The main contention of the petitioners is that the word “location” in said § 3 must be held to have a narrow and constricted meaning, not including in any aspect or in any result a set-back from a street line, because of the terms of G. L. c. 82, § 37. The pertinent words of that section are, “If ... a town accepts this section or has accepted corresponding provisions of earlier laws, a building line not more than forty feet distant from the exterior line of a highway or town way may be established in the manner provided for laying out ways, and thereafter no structures shall be erected or maintained between such building line and such way, . . . [with exceptions not here relevant] .... Whoever sustains damage thereby may recover the same under chapter seventy-nine . . . .” This section was enacted first in somewhat different form by St. 1893, c. 462. Those differences are not here material. Municipal action under that section always has been interpreted as a taking of an easement in private property for public use under the power of eminent domain, and as affording damages for such taking. Watertown v. Dana, 255 Mass. 67, 70, and cases there collected. That statute was in effect when the word “location” was added to what is now G. L. c. 143, § 3, by St. 1912, c. 334. If it had been the intention of the General Court to narrow the meaning of “location” as thus inserted in the law as to the police power, and to render the preexisting statute as to set-back of buildings from the street fine under eminent domain the exclusive authority in that field, it would have been simple to express that intention by the use of appropriate words.
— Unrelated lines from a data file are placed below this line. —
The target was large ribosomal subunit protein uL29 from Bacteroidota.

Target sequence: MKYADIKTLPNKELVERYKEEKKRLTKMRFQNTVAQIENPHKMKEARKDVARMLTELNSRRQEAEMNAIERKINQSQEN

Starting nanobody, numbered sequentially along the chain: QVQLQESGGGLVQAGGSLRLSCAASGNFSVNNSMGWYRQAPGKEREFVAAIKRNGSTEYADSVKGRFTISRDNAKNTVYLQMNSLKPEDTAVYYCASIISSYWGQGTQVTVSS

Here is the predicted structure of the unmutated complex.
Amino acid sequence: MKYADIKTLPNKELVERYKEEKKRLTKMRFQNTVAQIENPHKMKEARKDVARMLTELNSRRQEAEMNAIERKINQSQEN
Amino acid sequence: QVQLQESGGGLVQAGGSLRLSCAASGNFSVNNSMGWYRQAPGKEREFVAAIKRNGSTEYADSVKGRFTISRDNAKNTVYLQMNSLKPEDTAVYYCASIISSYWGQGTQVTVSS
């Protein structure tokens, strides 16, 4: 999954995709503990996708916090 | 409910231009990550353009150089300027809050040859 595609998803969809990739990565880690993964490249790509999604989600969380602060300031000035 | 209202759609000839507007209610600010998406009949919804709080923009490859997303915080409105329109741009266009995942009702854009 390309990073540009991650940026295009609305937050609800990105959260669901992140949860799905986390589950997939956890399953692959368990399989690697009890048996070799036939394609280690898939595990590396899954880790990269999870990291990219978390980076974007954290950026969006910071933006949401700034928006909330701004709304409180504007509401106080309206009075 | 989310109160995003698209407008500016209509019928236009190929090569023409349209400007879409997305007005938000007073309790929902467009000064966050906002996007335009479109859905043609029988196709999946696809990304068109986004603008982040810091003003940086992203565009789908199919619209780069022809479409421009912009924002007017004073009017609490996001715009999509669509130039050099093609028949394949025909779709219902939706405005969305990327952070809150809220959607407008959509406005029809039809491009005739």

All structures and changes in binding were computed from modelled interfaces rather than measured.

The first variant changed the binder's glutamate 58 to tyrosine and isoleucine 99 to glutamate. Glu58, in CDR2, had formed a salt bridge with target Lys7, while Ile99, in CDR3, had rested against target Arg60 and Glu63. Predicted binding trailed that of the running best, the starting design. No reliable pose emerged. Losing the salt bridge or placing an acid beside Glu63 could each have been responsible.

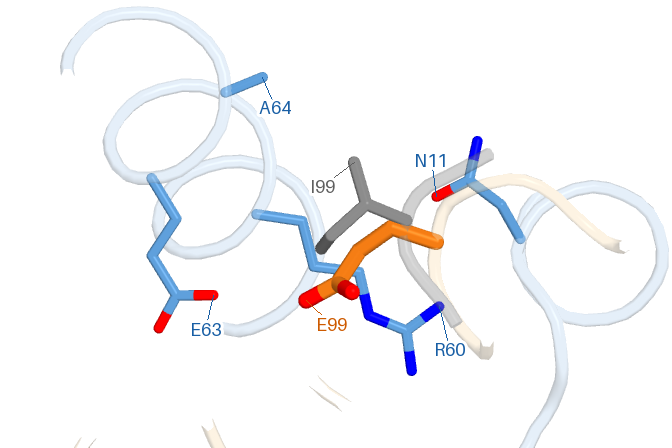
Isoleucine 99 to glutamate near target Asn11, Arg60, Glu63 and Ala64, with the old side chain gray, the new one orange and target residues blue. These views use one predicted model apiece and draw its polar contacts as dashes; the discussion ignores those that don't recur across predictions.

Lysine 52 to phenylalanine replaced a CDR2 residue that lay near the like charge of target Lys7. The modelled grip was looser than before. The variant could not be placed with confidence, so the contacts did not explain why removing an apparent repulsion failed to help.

No such restrictive words were used. There has been a general revision of the statutes since that original enactment, and no restrictive words appear in the General Laws.
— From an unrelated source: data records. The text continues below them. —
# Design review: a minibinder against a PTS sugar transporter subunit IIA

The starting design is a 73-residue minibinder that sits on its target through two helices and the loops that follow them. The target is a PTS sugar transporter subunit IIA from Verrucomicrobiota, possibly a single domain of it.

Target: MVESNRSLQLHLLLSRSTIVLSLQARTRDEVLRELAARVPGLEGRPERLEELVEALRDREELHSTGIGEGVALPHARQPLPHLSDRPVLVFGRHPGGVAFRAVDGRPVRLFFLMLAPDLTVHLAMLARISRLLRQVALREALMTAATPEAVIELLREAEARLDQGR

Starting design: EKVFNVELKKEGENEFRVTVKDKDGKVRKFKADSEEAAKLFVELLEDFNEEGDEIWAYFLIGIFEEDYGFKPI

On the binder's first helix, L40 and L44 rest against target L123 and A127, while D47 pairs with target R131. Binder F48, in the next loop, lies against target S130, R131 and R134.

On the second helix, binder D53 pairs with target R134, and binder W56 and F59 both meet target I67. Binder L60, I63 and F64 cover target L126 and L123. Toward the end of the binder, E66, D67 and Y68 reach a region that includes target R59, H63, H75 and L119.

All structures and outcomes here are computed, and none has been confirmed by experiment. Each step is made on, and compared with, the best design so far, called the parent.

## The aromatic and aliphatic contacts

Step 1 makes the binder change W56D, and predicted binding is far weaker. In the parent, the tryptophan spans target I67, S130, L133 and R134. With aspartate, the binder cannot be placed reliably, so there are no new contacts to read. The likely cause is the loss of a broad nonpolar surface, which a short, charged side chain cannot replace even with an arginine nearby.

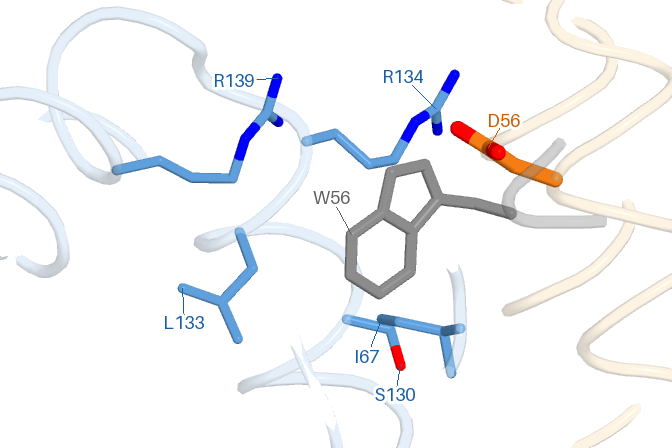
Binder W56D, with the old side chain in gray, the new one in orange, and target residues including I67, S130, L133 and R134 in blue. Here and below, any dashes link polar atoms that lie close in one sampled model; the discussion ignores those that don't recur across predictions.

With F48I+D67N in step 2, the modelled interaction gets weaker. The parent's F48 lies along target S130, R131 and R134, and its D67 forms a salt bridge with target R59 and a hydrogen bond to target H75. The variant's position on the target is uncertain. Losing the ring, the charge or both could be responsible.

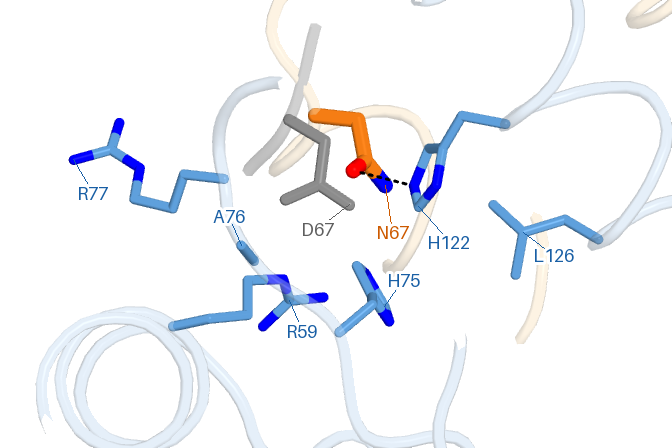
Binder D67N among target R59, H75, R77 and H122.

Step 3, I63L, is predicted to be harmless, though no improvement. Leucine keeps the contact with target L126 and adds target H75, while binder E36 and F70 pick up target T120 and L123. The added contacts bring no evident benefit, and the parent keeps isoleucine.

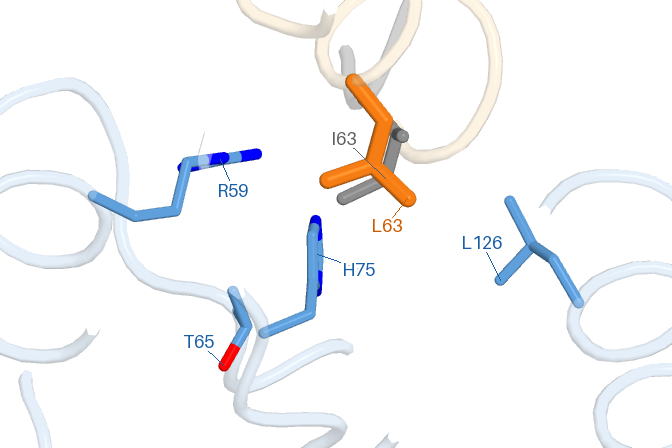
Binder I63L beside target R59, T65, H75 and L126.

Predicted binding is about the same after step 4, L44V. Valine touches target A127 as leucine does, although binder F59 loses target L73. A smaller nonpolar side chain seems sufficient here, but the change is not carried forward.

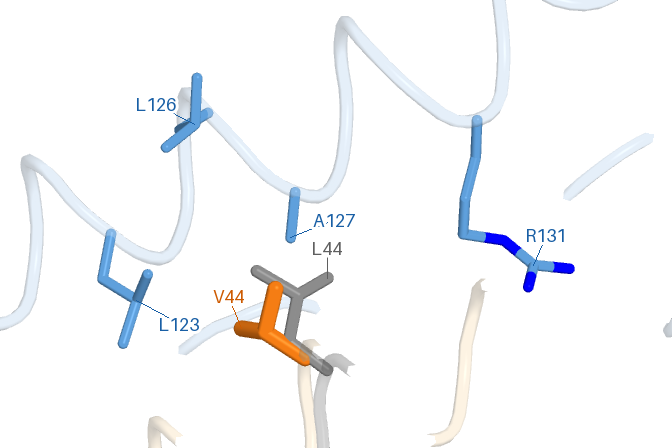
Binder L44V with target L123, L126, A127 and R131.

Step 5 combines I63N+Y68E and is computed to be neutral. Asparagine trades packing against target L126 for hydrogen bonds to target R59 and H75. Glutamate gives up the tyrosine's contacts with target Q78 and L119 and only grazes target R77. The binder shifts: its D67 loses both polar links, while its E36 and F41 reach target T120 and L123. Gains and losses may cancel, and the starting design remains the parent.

These two statutes are enacted under different branches of the power of the legislative department of government, G. L. c. 143, § 3, in the exercise of the police power, and c. 82, § 37, in the exercise of the power of eminent domain. The scope of the exercise of these two branches of legislative *407power may differ one from the other when applied to diverse states of fact. The police power is subject in its exercise to constitutional limitations which do not attach to the power of eminent domain. A by-law can be enacted under G. L. c. 143, § 3, by its express terms only “for the prevention of fire and the preservation of life, health and morals.” It must be presumed that the by-law here assailed was enacted with a genuine purpose to accomplish these permissible ends. Whenever any other design is dominating, there must be action under G. L. c. 82, § 37. Every reasonable supposition is indulged in favor of the honesty of purpose of the public and of public officers and the legality of their conduct. Duffy v. Treasurer & Receiver General, 234 Mass. 42, 50, and cases there collected. Adams v. Whitmore, 245 Mass. 65, 68. Nevins v. City Council of Springfield, 227 Mass. 538, 541. Bradley v. Zoning Adjustment Board of Boston, 255 Mass. 160, 167. A building line under G. L. c. 82, § 37, must be measured from the side line of the street and not from its center. There are doubtless numerous streets in a town like Wellesley not within the operative effect of this by-law, because of their width. So far as the two statutes do cover the same field, it must be presumed that this was the purpose of the Legislature. There is ho legislative inconsistency in such result. Practical wisdom and legislative or executive sense of justice may determine which of these two powers ought to be put forth in particular instances where either may be invoked.

In these circumstances, we are of opinion that there cannot be read into G. L. c. 143, § 3, a limitation or exception which the General Court has not seen fit to put there. The principle of statutory interpretation applied in Brooks v. Fitchburg & Leominster Street Railway, 200 Mass. 8, is not governing in the facts here disclosed, and is not violated by the conclusion here reached.